Random variables can also map outcomes to complex numbers. For a complex random variable $X$, the real ($\Re(X)$) and imaginary ($\Im(X)$) components are each real valued random variables. We can generalize the CDF to complex random variables to be a mapping from $\mathbb{C} \longrightarrow [0,1]$
$$ F_X(x) = P(\Re(X) \leq \Re(x), \Im(X) \leq \Im(x))$$Just like real random variables when the distribution is absolutely continuous, we can find the density by differentiating
$$f_X(x+iy) = \frac{\partial^2}{\partial x \partial y} P(\Re(X) \leq x, \Im(X) \leq y) $$The expectation of a complex random variable can be complex valued
$$\mathbb{E}[X] = \mathbb{E}[\Re(X)] + i \mathbb{E}[\Im(X)]$$The variance of a complex random variable, however, is still a measure of spread and thus must be real valued.

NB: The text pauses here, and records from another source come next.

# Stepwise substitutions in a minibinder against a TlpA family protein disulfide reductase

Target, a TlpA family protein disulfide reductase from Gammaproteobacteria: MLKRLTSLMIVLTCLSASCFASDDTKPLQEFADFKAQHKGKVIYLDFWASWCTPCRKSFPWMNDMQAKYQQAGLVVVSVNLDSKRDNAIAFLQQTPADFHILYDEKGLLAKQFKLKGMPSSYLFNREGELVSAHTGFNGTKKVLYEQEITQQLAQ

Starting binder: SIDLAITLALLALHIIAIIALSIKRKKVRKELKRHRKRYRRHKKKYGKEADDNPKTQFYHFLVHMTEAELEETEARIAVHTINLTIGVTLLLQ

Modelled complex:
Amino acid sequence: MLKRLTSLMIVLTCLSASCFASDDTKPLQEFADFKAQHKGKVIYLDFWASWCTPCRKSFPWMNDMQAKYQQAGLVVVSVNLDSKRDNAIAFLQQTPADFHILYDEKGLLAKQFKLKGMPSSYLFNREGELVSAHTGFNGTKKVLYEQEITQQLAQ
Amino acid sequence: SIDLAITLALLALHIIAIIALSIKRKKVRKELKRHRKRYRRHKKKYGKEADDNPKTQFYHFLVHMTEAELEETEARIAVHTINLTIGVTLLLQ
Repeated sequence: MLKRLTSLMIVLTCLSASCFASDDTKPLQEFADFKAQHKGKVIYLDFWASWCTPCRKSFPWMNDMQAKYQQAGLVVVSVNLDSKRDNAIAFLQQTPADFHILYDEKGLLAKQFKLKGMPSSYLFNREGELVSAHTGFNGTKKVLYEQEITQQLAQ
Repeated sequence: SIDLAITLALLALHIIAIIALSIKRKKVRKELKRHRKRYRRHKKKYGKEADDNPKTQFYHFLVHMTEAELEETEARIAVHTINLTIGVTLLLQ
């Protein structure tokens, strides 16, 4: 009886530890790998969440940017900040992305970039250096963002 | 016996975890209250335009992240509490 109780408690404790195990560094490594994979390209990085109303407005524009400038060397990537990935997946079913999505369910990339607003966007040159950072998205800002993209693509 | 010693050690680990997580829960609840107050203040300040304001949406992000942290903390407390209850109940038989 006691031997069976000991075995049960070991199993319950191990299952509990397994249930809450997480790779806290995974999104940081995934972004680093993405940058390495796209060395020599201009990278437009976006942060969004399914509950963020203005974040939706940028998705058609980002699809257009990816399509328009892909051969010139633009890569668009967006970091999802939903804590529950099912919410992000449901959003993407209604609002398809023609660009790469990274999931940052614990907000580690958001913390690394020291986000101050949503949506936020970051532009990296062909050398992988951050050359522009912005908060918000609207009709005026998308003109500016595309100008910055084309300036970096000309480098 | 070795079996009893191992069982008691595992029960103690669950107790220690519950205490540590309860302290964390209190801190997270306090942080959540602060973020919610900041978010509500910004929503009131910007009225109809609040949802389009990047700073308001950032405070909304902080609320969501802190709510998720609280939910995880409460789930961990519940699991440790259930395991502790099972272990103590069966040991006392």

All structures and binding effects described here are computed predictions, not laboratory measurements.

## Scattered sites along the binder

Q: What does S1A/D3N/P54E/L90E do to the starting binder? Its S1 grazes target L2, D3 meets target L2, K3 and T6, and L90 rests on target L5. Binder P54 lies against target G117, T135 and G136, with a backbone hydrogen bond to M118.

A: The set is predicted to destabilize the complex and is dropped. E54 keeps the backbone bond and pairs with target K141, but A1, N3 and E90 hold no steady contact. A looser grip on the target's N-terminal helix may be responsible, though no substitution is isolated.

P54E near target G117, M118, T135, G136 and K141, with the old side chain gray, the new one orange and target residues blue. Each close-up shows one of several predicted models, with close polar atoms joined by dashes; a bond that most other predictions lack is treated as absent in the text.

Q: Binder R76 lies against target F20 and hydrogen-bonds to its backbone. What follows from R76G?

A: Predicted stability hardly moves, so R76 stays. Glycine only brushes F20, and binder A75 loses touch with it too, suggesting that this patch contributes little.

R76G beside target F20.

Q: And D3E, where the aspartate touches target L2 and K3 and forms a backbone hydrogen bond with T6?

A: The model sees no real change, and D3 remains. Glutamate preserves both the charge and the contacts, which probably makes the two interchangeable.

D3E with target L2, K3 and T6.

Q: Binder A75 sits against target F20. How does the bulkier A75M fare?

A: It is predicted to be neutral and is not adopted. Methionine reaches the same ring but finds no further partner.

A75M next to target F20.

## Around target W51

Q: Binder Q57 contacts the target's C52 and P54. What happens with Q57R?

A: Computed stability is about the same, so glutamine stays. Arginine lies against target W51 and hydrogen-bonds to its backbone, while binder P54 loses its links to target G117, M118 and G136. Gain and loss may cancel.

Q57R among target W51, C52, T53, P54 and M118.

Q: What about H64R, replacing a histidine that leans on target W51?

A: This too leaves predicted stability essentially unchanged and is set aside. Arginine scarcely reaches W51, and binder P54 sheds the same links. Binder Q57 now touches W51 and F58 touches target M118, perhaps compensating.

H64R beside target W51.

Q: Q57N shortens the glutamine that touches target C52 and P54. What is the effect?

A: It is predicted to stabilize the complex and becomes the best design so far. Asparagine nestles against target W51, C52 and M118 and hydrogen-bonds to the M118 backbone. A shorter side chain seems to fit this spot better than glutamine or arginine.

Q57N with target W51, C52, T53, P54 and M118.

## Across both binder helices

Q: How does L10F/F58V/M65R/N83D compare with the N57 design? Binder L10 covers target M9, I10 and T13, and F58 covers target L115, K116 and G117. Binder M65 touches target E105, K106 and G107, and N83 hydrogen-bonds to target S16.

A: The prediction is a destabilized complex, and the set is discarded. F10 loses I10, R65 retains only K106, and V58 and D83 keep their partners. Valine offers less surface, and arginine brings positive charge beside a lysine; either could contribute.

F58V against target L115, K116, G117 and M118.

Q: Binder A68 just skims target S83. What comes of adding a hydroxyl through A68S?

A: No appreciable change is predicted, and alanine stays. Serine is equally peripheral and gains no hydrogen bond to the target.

$$ Var(X) = \mathbb{E}[|X|^2] - |\mathbb{E}[X]|^2$$$$SD(X) = \sqrt{Var(X)}$$The covariance between two complex random variables is defined to be
$$Cov(X,Y) = \mathbb{E}[X \overline{Y}] - E[X] \mathbb{E}[\overline{Y}]$$Note that it is still true that $Var(X) = Cov(X,X)$
A random variable $X$ is normal if the joint distribution $(\Re(X), \Im(X))$ is multivariate normal. If $X$ is a complex normal random variable, we done its distribution as
$$X \sim N_{\mathbb{C}}(\mu, \sigma^2) $$where $\mu \in \mathbb{C}$ and $\sigma^2 \in \mathbb{R}$. A special case for this notation will be for the complex standard normal which will be denoted as $N(0, 1_{\mathbb{C}})$.